Did I ever write that I HATE SNOW??? It is the worst thing on earth. We arrived at the mountain and Camila showed me to a child’s area outside a restaurant very near a ski lift. There are lots of toys for children. I am to stay here and play with Pietro while everyone skis. OK. Well … Pietro hates the snow too. He cried all morning and all afternoon. The only time he stops crying is when I feed him lunch. My head aches and I am tired of trying to make him happy. Camilla and the girls return around 3 p.m. and I am ready to call it a day. It’s obvious to Camilla how miserable Pietro is, but she wants him to learn to like the snow. OK. It’s a lot for him. He can barely walk as it is and with all the snow gear he falls every few steps. He is so frustrated and I feel so bad for him. He is normally so happy, so he must really be miserable.
We return home and Camilla gives me some time to myself. I take a long bath and make myself a nice hot cup of tea. Elena stays home all day. I am envious of her. This trip might just kill me. It is almost unbearable already, and I hope the time will go by fast. I am also starting to see Camilla in a new light. The wealthy Italians have all these status symbols. They all have to have a house in the country and they must go skiing in the winter. The babies have to be excellent little skiers and everyone had hired help. I think the Americans are more relaxed than the Italians when it comes to social class.

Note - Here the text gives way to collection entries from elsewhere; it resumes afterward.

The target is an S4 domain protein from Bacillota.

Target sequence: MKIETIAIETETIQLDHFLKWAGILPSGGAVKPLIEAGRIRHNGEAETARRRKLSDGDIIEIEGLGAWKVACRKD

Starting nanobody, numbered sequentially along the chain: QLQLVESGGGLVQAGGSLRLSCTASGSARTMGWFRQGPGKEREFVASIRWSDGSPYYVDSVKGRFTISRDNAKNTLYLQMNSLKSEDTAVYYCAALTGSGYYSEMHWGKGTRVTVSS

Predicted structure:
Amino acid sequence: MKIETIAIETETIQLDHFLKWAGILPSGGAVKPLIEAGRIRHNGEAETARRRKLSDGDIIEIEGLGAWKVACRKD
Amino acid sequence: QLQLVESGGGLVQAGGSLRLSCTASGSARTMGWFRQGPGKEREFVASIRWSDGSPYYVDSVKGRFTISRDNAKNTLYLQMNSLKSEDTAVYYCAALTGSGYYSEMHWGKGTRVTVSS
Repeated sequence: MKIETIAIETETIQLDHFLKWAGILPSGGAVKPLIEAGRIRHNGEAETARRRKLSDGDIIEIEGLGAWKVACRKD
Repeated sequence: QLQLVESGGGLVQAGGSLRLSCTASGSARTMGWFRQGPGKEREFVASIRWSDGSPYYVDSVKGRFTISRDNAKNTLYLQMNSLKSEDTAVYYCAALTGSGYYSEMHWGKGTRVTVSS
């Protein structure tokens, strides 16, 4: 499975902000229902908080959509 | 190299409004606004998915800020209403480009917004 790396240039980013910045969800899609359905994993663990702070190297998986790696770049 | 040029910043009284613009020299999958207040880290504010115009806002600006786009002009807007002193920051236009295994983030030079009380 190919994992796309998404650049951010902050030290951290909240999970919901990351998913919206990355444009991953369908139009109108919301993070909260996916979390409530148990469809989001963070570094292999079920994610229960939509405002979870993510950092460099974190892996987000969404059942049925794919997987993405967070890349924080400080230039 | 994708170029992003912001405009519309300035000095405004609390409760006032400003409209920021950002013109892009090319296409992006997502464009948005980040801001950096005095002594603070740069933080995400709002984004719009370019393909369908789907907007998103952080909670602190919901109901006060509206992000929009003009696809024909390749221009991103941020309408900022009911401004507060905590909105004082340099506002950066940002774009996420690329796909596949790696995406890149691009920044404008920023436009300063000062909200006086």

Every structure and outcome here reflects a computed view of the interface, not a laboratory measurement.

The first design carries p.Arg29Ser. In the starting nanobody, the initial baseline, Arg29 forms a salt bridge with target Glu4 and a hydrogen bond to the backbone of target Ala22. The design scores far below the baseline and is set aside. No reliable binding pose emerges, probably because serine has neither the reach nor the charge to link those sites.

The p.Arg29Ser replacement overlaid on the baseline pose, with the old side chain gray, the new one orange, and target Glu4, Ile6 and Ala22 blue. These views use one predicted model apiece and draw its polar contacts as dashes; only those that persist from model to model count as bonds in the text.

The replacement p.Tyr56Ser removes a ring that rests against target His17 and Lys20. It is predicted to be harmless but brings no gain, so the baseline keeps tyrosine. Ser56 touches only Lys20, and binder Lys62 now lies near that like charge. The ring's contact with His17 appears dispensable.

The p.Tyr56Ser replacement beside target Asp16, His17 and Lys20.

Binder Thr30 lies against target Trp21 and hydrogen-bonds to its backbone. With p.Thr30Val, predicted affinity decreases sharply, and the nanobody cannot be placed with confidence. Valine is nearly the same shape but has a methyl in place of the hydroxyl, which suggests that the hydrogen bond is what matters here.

It is difficult for me to be treated like Camilla’s maid. I have my own home and afford all the same luxuries as her. I remind myself she is a means to an end. I am here to travel and to learn Italian. I am always kind and respectful of her. She sees me as a little girl who has nothing. It’s not as easy as one might think. It reminds me to be careful of how you treat even the smallest member of society. For the most part, Camilla is very nice to me. I hate to complain about her, but I have to vent sometimes.
It’s also Valentine’s Day and I am away from Nick. I miss him very much today. I don’t have the Internet here so communication is much more difficult. He calls me everyday, but we can’t talk for long. This is the hardest part about being in Cortina. In Rome we have Internet and so I am always in contact with him. Now I feel totally disconnected and alone. I miss wearing my wedding rings. I feel naked and lonely.